UK Professor’s Article Analyzes Portrait by Ray Johnson

photo of Ray Johnson's portrait mail art to Samuel J. Wagstaff
Ray Johnson's mail art to Samuel J. Wagstaff (1964). Samuel J. Wagstaff Papers, Archives of American Art, Smithsonian Institution. © The Ray Johnson Estate.

LEXINGTON, Ky. (Nov. 18, 2020) Miriam Kienle, assistant professor of art history at the University of Kentucky School of Art and Visual Studies, analyzes the remains of Ray Johnson’s mid-1960s portrait of Samuel J. Wagstaff in her recent article "Facing Others: Ray Johnson's Portrait of a Curator as a Network." The article is featured on the cover of the fall issue of Archives of American Art Journal.

Using several forms of art world communication — commercial, bureaucratic and interpersonal — influential pop artist and pioneering correspondence artist Ray Johnson created a portrait of noted curator and photography collector Samuel J. Wagstaff that emphasized identity as dependent on one’s position in their social network. Many have previously noted the networked character of Johnson’s mail art practice, but few have explored its connection to contemporary network theory and none have examined any correlation with portraiture of the period. 

In this article, Kienle argues Johnson “transformed the genre by representing personhood as an embodied and open system that resists discrete categorization and total disclosure, particularly regarding gender and sexuality.”

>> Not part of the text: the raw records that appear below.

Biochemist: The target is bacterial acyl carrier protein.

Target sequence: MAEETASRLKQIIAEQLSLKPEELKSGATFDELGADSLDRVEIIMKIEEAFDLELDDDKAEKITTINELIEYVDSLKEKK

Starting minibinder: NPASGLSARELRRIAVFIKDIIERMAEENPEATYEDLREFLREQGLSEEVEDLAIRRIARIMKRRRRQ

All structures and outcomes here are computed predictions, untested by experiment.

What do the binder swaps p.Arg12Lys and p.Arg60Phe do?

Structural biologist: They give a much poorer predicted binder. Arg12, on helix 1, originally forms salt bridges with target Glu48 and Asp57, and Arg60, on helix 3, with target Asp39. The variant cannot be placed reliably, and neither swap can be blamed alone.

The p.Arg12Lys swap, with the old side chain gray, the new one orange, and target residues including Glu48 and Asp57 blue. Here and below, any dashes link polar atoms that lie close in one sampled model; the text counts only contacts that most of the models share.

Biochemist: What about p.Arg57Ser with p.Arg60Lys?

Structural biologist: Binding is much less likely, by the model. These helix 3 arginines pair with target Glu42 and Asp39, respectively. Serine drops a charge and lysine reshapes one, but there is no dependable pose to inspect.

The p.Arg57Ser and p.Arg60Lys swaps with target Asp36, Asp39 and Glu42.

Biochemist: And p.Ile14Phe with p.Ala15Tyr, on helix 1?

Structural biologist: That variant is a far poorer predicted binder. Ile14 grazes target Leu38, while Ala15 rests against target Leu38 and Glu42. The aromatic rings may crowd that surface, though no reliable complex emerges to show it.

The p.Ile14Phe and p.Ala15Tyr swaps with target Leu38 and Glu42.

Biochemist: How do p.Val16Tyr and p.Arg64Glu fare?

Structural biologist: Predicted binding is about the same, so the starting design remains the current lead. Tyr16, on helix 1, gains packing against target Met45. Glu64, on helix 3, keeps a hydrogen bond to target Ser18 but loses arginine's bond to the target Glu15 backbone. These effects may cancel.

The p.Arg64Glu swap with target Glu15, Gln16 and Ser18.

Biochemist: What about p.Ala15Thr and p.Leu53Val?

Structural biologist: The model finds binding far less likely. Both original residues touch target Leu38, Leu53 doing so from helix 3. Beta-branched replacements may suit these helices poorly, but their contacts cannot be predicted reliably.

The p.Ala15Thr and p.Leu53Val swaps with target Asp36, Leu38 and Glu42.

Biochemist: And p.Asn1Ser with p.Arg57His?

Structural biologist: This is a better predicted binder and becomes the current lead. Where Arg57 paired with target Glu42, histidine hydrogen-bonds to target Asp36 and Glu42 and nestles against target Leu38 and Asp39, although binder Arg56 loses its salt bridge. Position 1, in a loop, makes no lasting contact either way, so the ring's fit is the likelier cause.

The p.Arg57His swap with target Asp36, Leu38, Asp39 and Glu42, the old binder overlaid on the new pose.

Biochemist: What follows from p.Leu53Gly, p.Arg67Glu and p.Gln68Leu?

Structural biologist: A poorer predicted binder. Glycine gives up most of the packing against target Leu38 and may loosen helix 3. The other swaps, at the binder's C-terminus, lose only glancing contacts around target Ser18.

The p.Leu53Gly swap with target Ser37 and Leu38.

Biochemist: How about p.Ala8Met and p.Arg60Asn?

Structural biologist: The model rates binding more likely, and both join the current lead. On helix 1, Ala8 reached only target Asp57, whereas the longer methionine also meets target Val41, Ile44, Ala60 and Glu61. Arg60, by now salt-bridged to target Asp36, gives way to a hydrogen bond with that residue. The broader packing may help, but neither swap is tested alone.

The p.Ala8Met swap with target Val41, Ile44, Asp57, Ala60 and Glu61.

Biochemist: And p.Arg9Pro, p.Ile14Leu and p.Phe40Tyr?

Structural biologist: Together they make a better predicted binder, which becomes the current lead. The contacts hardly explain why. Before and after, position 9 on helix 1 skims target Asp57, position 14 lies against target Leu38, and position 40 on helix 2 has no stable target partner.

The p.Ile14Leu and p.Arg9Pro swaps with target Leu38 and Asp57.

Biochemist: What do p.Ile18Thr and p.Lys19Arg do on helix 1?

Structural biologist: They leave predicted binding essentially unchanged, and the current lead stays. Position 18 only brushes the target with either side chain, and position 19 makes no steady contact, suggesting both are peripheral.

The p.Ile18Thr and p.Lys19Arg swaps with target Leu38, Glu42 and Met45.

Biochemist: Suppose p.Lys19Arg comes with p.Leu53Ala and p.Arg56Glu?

The Archives of American Art, previously known as the Archives of American Art Bulletin, supports new approaches and out-of-the-box thinking about primary source materials.

Kienle specializes in modern and contemporary art, with an emphasis on collage, new media, participatory art practices, digital and public humanities, and the history and theory of modern communication. Curatorial practice is central to Kienle's research and teaching. She has curated many national and international exhibitions at venues such as Burlington City Arts (Burlington, Vermont); Dorsky Gallery Curatorial Programs (New York, New York); Krannert Art Museum (Champaign, Illinois); and Museum of São Roque (Lisbon). Kienle is also the regional coordinator for The Feminist Art Project.

The UK School of Art and Visual Studies, part of the College of Fine Arts, offers undergraduate and graduate degrees in the fields of art studio, art history and visual studies, art educationcuratorial studies and digital media design.